DAC is a low-cost, low-power short-distance interconnect solution commonly used inside racks or between adjacent racks.

Key Advantages of DAC

• Ultra-low latency with minimal active components

• Extremely low power consumption without optical conversion

• Cost-effective deployment

• High reliability and stability

Typical DAC Applications

• ToR switch to server connections

• Internal GPU server interconnects

• Short-range high-speed links (≤3–5 meters)

• 10G / 25G / 100G / 400G connectivity

In AI clusters, DAC serves as the foundational backbone for high-density and cost-efficient networking.

2.2 AOC (Active Optical Cable)

AOC integrates optical transceivers within the cable assembly, enabling electrical-to-optical signal conversion for longer-distance transmission.

Key Advantages of AOC

• Longer transmission distance (up to 100 meters or more)

• Strong resistance to electromagnetic interference (EMI)

• Better scalability for 400G/800G and beyond

• Ideal for complex cabling environments

Typical AOC Applications

• Inter-rack connectivity in Leaf-Spine architectures

• Cross-cabinet GPU cluster communication

• High-speed switch-to-switch interconnects

AOC acts as the critical bridge for high-bandwidth, long-distance AI networking.

3. Why AI Data Centers Must Rely on DAC and AOC

3.1 Supporting Extreme Bandwidth Demands (100G → 400G → 800G)

AI workloads are driving exponential growth in network bandwidth requirements.

Examples include:

• GPT-scale model training requiring Tbps-level throughput

• GPU-to-GPU communication demanding non-blocking networks

DAC and AOC support both current and next-generation transmission rates, including 400G and 800G, making them practical solutions for AI networking infrastructure.

3.2 Reducing Power Consumption and Thermal Pressure

AI data centers are already extremely power-intensive. Excessive interconnect power consumption can significantly increase cooling and operational challenges.

Power Efficiency Benefits

• DAC adds almost no additional power overhead

• AOC is more power-efficient than traditional optical transceiver + fiber combinations

At hyperscale deployment levels, this directly impacts TCO (Total Cost of Ownership).

3.3 Simplifying Large-Scale Deployment

Compared with traditional “optical module + patch cord” solutions:

• DAC and AOC are integrated plug-and-play solutions

• No additional optical tuning is required

• Fewer failure points improve operational reliability

For AI clusters with thousands of network ports, simplified deployment and maintenance are essential.

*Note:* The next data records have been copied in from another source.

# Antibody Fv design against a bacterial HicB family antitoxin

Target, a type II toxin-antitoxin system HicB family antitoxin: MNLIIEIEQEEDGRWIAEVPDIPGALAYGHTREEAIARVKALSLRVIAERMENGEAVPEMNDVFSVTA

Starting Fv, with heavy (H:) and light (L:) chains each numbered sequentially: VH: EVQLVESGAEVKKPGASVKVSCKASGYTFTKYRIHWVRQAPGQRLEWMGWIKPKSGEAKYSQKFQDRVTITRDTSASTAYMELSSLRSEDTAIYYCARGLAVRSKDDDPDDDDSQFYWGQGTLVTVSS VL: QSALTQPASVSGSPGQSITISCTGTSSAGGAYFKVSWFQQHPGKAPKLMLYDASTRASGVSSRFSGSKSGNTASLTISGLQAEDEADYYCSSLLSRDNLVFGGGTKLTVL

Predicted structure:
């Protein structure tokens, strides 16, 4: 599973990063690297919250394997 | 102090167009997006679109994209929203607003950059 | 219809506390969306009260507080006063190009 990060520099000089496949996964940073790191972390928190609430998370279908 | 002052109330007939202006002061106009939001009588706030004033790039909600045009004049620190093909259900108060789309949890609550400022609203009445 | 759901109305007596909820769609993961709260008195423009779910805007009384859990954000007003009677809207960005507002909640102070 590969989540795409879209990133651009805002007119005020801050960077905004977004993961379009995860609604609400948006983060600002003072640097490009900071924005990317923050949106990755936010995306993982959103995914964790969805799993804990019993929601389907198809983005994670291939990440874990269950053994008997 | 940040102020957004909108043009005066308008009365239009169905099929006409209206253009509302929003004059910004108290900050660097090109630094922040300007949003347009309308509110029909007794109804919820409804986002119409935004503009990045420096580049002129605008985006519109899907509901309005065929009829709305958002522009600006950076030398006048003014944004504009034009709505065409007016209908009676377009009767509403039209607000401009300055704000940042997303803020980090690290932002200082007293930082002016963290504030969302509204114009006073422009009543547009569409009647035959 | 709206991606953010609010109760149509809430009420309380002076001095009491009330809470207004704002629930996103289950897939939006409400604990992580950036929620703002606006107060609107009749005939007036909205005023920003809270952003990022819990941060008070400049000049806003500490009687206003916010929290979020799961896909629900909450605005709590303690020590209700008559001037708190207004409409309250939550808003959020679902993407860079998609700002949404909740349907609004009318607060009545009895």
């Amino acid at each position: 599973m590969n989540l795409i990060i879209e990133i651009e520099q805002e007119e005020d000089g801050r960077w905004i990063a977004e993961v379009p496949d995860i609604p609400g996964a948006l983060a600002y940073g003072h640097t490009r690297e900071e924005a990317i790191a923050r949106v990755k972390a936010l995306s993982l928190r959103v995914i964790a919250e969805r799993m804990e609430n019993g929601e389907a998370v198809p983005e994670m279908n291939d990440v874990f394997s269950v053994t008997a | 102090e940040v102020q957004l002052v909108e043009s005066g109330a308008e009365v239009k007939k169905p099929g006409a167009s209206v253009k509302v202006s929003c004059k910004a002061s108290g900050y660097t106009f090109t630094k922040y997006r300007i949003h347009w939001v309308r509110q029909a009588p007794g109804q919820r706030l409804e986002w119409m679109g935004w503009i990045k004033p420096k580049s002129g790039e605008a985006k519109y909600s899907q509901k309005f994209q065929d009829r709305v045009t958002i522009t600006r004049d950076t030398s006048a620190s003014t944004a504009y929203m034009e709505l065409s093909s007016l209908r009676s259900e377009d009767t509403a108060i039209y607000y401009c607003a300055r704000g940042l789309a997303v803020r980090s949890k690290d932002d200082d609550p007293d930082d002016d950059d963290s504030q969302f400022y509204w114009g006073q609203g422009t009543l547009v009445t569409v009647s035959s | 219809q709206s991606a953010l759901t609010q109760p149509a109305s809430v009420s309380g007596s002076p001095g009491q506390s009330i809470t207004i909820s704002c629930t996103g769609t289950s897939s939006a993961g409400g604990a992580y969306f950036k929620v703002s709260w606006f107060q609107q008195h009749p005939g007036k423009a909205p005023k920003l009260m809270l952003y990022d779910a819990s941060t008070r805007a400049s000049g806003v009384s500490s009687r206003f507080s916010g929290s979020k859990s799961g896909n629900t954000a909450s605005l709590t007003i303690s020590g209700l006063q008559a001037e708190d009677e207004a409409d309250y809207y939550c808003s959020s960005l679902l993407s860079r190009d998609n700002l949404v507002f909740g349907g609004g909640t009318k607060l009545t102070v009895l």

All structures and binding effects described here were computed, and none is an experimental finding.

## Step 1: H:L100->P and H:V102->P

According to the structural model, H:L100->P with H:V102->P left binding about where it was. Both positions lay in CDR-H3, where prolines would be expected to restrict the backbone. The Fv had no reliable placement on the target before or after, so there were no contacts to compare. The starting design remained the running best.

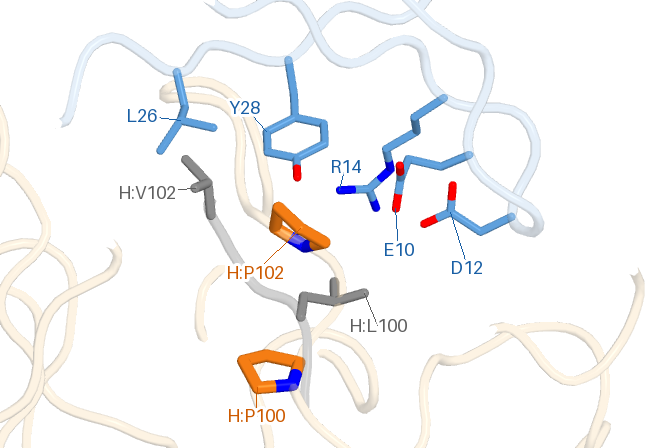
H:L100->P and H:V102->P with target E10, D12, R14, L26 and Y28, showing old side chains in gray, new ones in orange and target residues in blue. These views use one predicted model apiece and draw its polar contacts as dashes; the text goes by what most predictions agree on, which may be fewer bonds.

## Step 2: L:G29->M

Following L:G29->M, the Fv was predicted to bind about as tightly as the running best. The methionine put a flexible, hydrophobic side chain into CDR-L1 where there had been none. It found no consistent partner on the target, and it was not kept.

3.4 Enabling High-Density GPU Cluster Architectures

Modern AI data centers commonly adopt:

• Spine-Leaf architectures

• GPU POD architectures

• Massive parallel computing clusters

These environments are characterized by explosive growth in connection density.

Combined DAC + AOC Architecture Benefits

• DAC handles short-range high-density connections

• AOC supports inter-rack scalability

Together, they provide:

• Optimized cost efficiency

• Maximum network performance

• Flexible infrastructure scalability

3.5 Achieving the Best Balance Between Cost and Performance

4. Future Trends: The Era of 800G and Beyond

As AI model sizes continue to grow, interconnect technologies are rapidly evolving.

Key trends include:

• Accelerated adoption of 800G DAC and 800G AOC

• Silicon Photonics enabling higher integration density

• The gradual emergence of CPO (Co-Packaged Optics)

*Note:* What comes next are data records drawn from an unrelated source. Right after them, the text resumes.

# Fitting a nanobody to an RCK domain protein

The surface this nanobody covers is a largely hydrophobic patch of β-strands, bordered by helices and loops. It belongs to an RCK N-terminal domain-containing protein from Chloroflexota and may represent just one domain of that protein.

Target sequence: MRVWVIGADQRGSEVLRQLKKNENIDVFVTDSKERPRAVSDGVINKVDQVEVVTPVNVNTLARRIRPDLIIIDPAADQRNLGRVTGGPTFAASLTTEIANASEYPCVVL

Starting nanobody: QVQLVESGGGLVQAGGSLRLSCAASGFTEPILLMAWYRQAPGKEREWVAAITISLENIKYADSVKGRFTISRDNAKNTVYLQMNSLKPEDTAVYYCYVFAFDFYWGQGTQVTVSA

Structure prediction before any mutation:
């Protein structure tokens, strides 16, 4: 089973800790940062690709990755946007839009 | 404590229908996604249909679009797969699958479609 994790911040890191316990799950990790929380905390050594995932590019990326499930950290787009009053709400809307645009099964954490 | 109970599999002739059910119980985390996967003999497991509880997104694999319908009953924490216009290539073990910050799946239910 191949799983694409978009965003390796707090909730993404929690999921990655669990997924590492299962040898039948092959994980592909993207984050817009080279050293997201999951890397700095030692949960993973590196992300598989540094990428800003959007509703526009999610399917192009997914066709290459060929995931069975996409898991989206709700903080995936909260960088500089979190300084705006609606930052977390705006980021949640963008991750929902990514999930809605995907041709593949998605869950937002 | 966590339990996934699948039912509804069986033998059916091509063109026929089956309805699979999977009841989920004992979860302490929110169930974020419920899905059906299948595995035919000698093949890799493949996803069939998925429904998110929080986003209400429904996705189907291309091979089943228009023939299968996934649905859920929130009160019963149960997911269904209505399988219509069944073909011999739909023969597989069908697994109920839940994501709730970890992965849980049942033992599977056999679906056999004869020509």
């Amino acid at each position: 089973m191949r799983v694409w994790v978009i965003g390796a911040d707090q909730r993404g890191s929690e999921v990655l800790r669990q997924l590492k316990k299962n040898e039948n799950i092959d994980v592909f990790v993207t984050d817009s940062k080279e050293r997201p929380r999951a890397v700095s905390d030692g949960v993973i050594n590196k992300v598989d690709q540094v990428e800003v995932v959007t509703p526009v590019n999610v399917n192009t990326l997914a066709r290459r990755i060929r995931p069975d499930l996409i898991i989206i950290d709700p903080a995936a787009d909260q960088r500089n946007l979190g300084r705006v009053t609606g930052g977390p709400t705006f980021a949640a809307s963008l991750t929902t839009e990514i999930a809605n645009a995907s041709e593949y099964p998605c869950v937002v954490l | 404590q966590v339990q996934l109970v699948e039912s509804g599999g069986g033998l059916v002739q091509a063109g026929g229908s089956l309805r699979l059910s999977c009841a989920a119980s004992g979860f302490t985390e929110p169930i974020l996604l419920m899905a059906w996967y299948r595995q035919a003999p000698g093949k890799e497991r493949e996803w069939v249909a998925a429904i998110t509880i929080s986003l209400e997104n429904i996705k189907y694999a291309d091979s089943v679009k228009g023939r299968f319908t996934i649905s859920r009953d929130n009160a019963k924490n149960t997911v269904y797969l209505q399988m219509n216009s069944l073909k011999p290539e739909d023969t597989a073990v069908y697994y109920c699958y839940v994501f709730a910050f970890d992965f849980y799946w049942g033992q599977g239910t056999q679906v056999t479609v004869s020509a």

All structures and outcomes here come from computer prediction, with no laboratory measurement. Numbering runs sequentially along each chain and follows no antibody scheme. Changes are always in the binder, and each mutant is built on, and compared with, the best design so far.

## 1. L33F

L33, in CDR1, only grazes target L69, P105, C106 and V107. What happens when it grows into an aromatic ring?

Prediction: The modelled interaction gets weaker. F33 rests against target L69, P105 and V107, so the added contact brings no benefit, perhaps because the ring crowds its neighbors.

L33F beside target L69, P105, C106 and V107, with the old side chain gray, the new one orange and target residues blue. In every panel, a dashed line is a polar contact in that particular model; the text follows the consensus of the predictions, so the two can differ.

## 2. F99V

However, one thing is clear:

DAC and AOC will continue to coexist and evolve together for the foreseeable future.

They remain the most practical, scalable, and cost-effective interconnect solutions for AI data center infrastructure.

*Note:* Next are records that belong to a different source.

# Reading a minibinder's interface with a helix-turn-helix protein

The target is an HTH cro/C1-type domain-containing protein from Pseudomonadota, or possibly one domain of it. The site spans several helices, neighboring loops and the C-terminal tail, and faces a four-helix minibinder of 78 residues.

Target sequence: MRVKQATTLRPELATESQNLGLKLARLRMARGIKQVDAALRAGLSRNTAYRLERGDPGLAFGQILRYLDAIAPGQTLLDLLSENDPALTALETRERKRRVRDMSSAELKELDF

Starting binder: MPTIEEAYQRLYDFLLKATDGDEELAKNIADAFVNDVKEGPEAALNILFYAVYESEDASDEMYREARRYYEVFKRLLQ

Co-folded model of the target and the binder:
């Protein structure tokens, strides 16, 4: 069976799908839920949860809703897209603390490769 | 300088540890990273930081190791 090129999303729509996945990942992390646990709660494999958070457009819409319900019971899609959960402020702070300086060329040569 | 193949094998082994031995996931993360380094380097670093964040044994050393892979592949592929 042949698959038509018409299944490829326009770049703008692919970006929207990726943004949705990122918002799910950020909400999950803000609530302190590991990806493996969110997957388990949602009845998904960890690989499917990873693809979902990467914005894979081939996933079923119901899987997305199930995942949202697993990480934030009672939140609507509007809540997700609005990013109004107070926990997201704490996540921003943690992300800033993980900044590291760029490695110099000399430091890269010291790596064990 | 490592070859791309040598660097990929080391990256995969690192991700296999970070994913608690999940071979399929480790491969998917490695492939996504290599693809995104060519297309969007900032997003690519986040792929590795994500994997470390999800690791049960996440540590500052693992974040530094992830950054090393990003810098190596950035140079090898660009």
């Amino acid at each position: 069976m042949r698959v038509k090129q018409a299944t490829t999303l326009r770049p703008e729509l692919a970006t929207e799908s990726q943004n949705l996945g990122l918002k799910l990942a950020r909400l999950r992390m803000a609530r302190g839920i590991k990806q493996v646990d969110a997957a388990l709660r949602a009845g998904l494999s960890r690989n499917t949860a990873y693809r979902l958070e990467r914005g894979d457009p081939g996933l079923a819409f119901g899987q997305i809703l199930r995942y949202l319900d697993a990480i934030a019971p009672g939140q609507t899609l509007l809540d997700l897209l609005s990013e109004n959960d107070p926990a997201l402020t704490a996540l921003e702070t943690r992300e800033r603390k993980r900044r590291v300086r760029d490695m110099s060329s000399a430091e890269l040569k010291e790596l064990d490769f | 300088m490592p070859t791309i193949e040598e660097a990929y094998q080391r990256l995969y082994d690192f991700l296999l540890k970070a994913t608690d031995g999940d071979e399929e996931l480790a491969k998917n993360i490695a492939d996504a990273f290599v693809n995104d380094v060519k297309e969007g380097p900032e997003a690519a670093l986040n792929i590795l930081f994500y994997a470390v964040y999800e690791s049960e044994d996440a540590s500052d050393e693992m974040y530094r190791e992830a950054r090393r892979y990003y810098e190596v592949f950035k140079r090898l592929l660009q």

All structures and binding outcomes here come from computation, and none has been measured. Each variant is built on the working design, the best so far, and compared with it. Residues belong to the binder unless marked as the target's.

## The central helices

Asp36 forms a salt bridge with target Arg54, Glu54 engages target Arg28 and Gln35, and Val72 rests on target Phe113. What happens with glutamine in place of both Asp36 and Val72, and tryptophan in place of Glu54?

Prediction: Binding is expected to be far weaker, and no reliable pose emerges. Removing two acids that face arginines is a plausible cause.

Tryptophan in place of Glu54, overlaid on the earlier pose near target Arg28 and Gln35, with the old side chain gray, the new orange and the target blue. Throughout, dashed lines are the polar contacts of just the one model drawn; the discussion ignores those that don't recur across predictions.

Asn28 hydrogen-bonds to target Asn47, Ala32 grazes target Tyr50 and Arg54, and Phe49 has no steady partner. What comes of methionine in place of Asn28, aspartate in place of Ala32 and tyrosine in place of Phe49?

In the AI era, networking performance is no longer secondary to computing power — it is a core part of the computing system itself.

DAC and AOC technologies provide the low-latency, high-bandwidth, energy-efficient, and scalable connectivity required by modern GPU clusters and AI infrastructures. From 100G to 800G and beyond, they will continue to play a critical role in enabling next-generation AI data centers.